PGY-2 Oncology Pharmacy Resident Dana-Farber Cancer Center Brookline, Massachusetts, United States
Poster Abstract:
Background: Venetoclax (VEN), combined with a hypomethylating agent (HMA) like azacitidine or decitabine, demonstrates high rates of complete remission for unfit patients with newly diagnosed acute myeloid leukemia (AML), and is the current standard of care for treatment in this patient population. However, tolerability to this regimen varies, and many patients experience delays in subsequent treatment cycles due to hematologic toxicity, necessitating shortened days of VEN administration and extended cycle lengths. AML is increasingly being characterized by distinct molecular subtypes such as secondary ontogeny in addition to TP53 mutations, and there is interest in differences in outcomes resulting from these molecular differences. Prior studies report shorter durations of HMA+VEN lead to similar efficacy with reduced toxicities. However, it is unknown if patients with distinct molecular subtypes tolerate HMA+VEN differently and if this affects treatment outcomes. Therefore, there is a clear need to investigate if these distinct molecular subtypes lead to delayed treatment and worse outcomes.
Objectives: This study aims to determine whether secondary ontogeny mutations affect HMA+VEN cycle length and days of venetoclax administered within each cycle.

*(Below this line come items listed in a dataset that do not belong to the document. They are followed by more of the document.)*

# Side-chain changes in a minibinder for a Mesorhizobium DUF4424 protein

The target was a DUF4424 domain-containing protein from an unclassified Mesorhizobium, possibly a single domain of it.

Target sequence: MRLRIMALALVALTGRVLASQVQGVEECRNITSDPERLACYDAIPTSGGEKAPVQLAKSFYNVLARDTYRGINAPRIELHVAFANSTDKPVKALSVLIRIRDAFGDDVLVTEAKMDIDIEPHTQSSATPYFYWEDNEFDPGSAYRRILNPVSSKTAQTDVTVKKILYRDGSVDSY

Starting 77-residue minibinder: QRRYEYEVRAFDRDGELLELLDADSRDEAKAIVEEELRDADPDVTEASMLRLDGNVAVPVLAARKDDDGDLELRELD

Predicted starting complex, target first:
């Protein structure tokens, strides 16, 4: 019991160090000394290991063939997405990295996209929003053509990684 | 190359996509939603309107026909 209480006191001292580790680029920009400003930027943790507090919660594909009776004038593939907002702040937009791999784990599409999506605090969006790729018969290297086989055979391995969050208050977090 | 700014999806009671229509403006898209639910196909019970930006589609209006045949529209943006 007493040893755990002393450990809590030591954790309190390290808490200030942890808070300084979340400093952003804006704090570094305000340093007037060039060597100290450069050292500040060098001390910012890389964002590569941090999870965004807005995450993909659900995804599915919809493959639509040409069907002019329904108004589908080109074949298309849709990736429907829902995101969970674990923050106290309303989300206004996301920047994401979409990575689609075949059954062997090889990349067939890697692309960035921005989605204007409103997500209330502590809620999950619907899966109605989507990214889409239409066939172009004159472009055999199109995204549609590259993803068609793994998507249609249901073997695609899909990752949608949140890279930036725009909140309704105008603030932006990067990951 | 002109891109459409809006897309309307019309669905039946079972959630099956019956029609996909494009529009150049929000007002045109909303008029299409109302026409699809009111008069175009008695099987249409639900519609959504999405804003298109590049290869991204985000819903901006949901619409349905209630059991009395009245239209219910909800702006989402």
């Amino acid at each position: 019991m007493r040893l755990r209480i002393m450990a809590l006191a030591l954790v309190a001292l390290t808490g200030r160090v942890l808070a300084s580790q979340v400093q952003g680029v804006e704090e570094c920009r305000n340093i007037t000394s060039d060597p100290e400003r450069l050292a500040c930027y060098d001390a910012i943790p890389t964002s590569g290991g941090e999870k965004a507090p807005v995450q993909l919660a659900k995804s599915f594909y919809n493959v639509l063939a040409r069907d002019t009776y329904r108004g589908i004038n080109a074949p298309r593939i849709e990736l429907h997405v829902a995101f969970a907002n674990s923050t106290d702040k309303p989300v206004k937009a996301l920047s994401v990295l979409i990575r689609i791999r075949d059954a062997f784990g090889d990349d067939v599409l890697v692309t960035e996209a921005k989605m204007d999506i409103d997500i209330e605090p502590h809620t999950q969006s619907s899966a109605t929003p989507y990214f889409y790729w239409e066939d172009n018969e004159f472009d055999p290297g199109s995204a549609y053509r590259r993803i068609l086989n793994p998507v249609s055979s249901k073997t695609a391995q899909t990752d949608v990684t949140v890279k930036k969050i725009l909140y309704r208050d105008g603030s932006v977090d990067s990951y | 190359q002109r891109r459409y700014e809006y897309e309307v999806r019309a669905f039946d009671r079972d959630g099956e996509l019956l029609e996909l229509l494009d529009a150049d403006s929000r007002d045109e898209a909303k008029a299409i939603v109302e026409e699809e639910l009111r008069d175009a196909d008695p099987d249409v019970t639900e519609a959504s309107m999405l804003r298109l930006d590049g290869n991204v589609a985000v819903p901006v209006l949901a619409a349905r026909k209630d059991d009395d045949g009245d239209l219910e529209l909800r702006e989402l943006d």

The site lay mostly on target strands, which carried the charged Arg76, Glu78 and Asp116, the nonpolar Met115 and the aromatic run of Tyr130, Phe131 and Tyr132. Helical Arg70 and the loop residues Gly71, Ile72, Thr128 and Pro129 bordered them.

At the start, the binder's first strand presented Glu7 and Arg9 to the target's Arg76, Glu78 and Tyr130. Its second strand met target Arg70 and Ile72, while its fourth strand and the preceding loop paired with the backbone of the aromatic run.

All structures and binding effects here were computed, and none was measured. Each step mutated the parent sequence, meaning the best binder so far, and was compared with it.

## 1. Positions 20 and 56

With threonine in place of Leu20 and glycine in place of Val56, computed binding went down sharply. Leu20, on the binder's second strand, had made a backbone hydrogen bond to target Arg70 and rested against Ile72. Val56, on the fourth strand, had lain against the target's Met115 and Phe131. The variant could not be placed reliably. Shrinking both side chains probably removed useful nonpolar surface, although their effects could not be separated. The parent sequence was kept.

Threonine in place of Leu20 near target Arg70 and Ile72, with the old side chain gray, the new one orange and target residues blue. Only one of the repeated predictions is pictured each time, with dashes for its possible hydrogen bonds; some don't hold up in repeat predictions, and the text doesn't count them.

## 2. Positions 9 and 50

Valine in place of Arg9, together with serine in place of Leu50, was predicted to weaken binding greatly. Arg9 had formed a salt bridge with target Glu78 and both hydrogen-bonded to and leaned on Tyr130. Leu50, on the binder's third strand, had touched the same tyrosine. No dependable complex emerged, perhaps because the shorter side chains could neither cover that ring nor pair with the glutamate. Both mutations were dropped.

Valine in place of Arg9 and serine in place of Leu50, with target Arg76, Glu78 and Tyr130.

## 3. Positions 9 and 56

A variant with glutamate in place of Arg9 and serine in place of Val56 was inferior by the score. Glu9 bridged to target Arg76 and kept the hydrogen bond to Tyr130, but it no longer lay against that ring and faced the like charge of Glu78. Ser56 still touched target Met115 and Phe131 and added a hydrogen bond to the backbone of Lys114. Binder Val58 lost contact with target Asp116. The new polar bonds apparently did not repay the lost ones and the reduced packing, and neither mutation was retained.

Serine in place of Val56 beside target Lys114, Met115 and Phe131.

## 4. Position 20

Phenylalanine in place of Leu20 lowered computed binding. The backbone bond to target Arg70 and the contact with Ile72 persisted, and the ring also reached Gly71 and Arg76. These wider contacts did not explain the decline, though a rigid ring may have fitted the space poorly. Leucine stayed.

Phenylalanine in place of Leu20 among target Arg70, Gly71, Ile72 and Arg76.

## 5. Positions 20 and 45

Methods: This is a single-center, retrospective, observational study including patients 18 years and older at Dana-Farber Cancer Center with newly diagnosed AML receiving at least one cycle of HMA+VEN and had genetic sequencing between March 1, 2016 – March 30, 2022. Patients were excluded if they did not achieve a morphological leukemia-free state or better response to treatment, or if the venetoclax duration could not be determined for at least one cycle. Primary endpoints include HMA+VEN treatment cycle length, days of VEN administration per cycle, and time to hematologic recovery per cycle. Secondary endpoints include proportion of patients proceeding to transplant, proportion of MRD negative disease, and relapse rate. Safety endpoints include composite hospitalizations, incidence of febrile neutropenia, and number of blood and platelet transfusions per cycle. Patients will be separated into three groups based on the presence of a TP53 mutation (“TP53 group”), presence of one or more secondary ontogeny mutations not including TP53 mutation (“secondary group”) and all other patients (“de novo group”). Descriptive statistics will be used to characterize primary, secondary, and safety endpoints. Inferential statistics will be used to compare endpoints between de novo, TP53, and secondary ontogeny groups. Results/Discussion/Conclusions forthcoming.